The world is laughing at us.

This used to be a joke …

So what is going on? Is this some strange new turn of affairs or has Australia always been this way?

Australia has held a somewhat mythical status in the world for the last few decades at least. Australians are seen as easy going, funny and extroverted, the sort not to take anything really seriously and just get on with the important business of enjoying life. In the years that I spent working around the world as a rafting guide, being Australian was a huge bonus play. The general reaction from people when you said you were Australian was one of great enthusiasm. Everything that Australians did was great; our accents were great, our lifestyles were great, our country was great. Why, we have kangaroos and koalas and miles and miles of beautiful beaches. Everyone wanted to live in Australia. It was indeed the place to be.

But to be honest, even though I benefited from this in many ways, I was always slightly bemused at the constant praise and attention for having been born an Australian. Because the reality back home for me was somewhat different. I knew Australian society as one that was consumed with being orderly; with obeying the rules, no matter how ridiculous and self defeating they may be. But I also knew it as a place of violence, where the wrong look in a pub could instantly lead to a gratuitous bashing. Among all of the wide range of countries in which I have lived and worked, none harbors the capacity for sudden violence in a mundane setting quite so much as Australia.

This is somewhat of a paradox but understandable when you consider the nation’s origins. For the first 100 years of its life, Australia was intended to be a place of punishment. The worst elements of Great Britain were sent there under pain of death, and their treatment was barbaric. The brutality was not restricted to remote outposts such as Port Arthur or Norfolk Island. The city of Sydney was by all accounts a rotten and squalid hellhole for convict and free settler alike.

The very best history book concerning this period is The Fatal Shore by Robert Hughes.
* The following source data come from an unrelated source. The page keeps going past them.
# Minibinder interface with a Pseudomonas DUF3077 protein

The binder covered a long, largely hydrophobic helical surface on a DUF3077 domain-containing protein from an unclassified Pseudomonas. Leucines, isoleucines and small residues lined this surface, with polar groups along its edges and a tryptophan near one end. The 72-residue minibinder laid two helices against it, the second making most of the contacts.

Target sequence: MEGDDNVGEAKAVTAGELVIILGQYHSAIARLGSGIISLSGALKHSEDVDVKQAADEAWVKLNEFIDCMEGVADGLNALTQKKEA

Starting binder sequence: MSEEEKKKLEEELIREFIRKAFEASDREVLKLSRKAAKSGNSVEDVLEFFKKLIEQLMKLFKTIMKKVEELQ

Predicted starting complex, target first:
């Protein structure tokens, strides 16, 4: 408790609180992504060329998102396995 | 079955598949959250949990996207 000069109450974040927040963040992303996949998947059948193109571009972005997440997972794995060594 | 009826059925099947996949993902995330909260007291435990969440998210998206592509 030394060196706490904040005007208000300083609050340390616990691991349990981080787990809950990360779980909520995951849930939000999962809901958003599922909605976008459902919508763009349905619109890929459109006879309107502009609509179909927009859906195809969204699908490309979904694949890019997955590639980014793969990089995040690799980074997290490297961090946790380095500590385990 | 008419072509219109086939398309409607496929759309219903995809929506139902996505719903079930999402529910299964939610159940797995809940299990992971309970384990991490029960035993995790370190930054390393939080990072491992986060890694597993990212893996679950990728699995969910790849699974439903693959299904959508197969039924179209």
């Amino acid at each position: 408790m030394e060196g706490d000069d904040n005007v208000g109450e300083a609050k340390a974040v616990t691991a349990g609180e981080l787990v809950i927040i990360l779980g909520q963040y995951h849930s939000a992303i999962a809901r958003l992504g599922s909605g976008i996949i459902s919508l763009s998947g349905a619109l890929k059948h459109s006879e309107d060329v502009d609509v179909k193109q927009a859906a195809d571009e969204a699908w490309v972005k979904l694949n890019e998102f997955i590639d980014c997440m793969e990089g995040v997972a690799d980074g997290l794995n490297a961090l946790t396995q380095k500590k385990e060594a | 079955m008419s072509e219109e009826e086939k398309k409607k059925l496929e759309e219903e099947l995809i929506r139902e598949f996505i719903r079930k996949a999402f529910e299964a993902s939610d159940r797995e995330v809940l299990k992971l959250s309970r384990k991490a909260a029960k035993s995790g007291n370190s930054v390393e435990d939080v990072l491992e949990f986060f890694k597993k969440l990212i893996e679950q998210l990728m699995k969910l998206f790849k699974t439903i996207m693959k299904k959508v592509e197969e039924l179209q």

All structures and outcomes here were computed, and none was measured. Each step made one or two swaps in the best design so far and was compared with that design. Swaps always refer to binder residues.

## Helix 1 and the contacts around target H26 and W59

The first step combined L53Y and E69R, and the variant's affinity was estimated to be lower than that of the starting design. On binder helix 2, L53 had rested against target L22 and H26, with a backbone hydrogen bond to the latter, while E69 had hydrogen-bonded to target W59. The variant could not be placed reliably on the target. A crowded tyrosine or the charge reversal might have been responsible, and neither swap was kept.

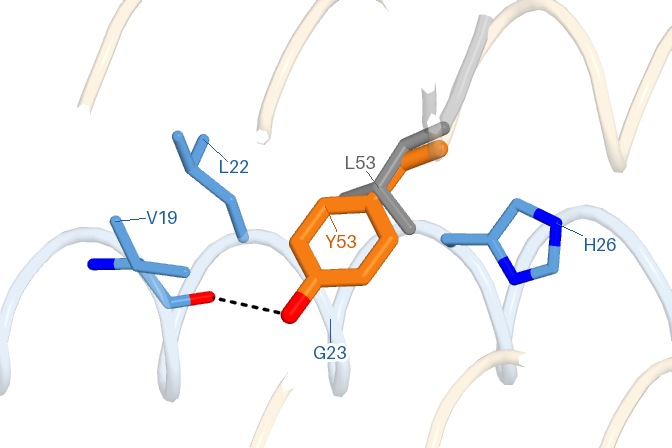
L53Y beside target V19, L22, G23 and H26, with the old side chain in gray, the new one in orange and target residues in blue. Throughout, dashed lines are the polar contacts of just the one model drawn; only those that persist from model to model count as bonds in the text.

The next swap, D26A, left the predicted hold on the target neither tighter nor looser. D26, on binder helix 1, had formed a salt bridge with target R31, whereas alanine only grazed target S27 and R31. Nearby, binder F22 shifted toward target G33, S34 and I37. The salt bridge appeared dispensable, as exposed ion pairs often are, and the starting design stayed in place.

I recommend this book to anyone who seeks to understand modern Australia. What is happening in Australia right now is merely a continuation of its curse of inception. The convict stain can never be washed away as it is in our very DNA. Australians will grumble no end at the absurdity at what they have to endure, but will nevertheless do their best to follow the rules. The jobsworths in the lower ranks of government lord it over their working class compatriots for the simple reason that they have no desire to return to the great unwashed. The upper classes know upon which side their bread is buttered and move accordingly. And the great unwashed are simply the great unwashed; those that must be tolerated while we still have industries that dig holes and build houses for foreigners.

A popular television program in many parts of the world is the Australian Border Patrol. It shows airport staff intercepting bemused foreigners who were under the false assumption that items such as your personal phone are private. It is no surprise that many overseas viewers assume that the program is a complete exaggeration, when in fact it is a precise rendering of what awaits the visitor when they land in the country.

Australia is an immature society, frightened by its own shadow and desperate to show the rest of the world that it should be playing with the big boys now. Those in charge are there not by merit but by having benefited from the vast mates network that does its own part in keeping alive the hidden class divisions that fracture Australian society across multiple fault lines. They have no real idea what they are doing and so they must do something, anything, so as to be seen to be leading the charge.

The ironic thing is that Australia is probably the least free country in the Western world. And this only becomes apparent when a native Australian spends a good amount of time away from the country, as I and many of my friends have done. We look at what is happening in Australia at this moment with bemusement but also with understanding. It’s not that this flu crisis has taken away Australians’ freedoms. They never had any to begin with.